Regarding new opportunities, Robins says DraftKings will consider non-sports betting markets in the future, particularly during presidential elections.
“There was a lot of attention on it during the last few weeks, and I do think there could be a place for it outside of elections, but that’s really where the interest seems to be now from a customer-demand side,” Robins said. “It’s definitely something we’re looking at in advance of the next president election, and potentially it will be an opportunity to look at something sooner.”
Robins noted that DraftKings will monitor the progress of sports betting initiatives in states where it is not yet legal, but that it was hard to predict if and when states such as Texas and California would consider legalization. He was encouraged by recent news that Florida was considering an expansion of sports betting, as reported by CNBC’s Contessa Brewer.
“We really have a ton of respect for Hard Rock and the Seminoles, and Jim Allen (chairman of Hard Rock International and CEO of Seminole Gaming) has done a fantastic job,” Robins said.
“Obviously, Florida is a big state and we’d be very excited if there was a path to be able to offer product to customers there, but it’s not up to us.

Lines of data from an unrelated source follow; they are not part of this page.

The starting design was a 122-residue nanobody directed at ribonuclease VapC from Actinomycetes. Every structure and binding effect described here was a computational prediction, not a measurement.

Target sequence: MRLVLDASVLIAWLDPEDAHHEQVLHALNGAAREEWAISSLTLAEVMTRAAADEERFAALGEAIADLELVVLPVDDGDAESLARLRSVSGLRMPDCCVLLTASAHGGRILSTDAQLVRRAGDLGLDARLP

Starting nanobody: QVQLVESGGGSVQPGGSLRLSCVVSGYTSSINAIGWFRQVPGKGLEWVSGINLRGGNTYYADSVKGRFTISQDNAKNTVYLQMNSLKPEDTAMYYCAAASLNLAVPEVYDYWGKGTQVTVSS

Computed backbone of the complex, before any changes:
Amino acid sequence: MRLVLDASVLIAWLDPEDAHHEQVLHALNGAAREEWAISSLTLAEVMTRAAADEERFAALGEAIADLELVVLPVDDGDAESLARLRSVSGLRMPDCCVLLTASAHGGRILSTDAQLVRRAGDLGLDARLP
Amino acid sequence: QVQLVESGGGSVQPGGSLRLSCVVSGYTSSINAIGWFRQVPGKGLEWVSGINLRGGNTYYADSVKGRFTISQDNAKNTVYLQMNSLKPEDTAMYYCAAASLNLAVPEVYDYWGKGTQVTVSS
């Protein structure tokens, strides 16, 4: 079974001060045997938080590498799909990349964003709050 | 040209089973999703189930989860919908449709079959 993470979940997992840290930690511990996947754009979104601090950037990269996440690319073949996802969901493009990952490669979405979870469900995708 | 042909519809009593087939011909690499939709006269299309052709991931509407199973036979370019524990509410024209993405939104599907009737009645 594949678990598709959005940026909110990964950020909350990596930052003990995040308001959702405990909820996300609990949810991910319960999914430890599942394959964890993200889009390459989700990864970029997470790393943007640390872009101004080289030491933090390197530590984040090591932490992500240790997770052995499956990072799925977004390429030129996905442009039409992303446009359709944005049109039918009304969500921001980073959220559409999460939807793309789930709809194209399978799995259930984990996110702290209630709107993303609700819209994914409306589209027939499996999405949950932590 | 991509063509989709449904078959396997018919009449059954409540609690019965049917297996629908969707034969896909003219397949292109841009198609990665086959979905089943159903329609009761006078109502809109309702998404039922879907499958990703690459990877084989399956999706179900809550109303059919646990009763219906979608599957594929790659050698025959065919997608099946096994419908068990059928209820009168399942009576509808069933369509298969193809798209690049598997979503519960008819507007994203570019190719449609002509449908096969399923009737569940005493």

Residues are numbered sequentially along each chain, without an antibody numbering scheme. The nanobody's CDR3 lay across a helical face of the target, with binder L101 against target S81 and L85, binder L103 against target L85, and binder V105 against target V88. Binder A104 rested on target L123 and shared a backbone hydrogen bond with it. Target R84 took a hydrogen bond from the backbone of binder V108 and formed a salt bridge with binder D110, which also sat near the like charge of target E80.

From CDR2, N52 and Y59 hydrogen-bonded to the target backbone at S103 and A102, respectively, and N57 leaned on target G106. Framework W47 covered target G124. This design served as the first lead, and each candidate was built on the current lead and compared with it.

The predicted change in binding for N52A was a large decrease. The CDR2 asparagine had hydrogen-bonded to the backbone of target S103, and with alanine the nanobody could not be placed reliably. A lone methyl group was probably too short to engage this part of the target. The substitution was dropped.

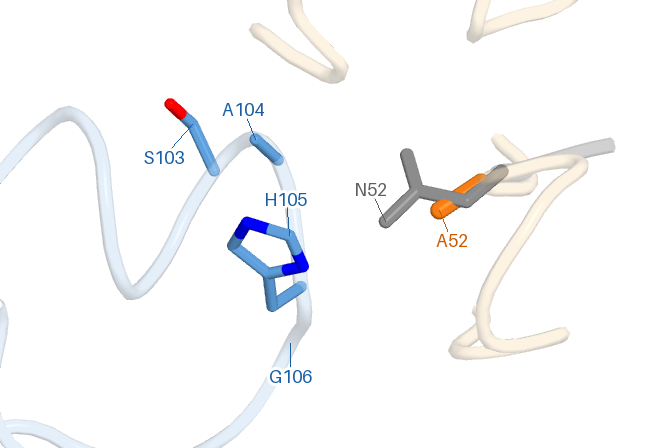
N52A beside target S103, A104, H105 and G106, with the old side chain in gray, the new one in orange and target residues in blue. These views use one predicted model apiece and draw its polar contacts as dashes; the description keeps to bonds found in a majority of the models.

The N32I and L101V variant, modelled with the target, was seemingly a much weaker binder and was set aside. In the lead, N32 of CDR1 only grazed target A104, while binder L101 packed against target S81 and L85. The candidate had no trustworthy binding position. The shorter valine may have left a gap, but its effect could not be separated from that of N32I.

We’ll have to see what they want to do and how the discussions progress.”
Robins noted the company is open to expanding into international markets.
“We definitely don’t feel like it’s a need, it’s more of an opportunistic thing at this point,” he said.
Jefferies analyst David Katz termed DraftKings’ 3Q24 report “a largely in-line quarter.”
“However, unfavorable October hold affected results in a 4Q cut (which were indicated in some public results), while the rest of 4Q should be normal,” Katz wrote in a statement. “DraftKings also provided in-line initial 2025 review guidance of $6.2 billion to $6.6 billion (+31% Y/Y) and reiterated $900 million-$1 billion of FY25 adjusted EBITDA. We view the 4Q cut in the context of a noisy 2H24, while the reiteration of 2025 should be the focus.”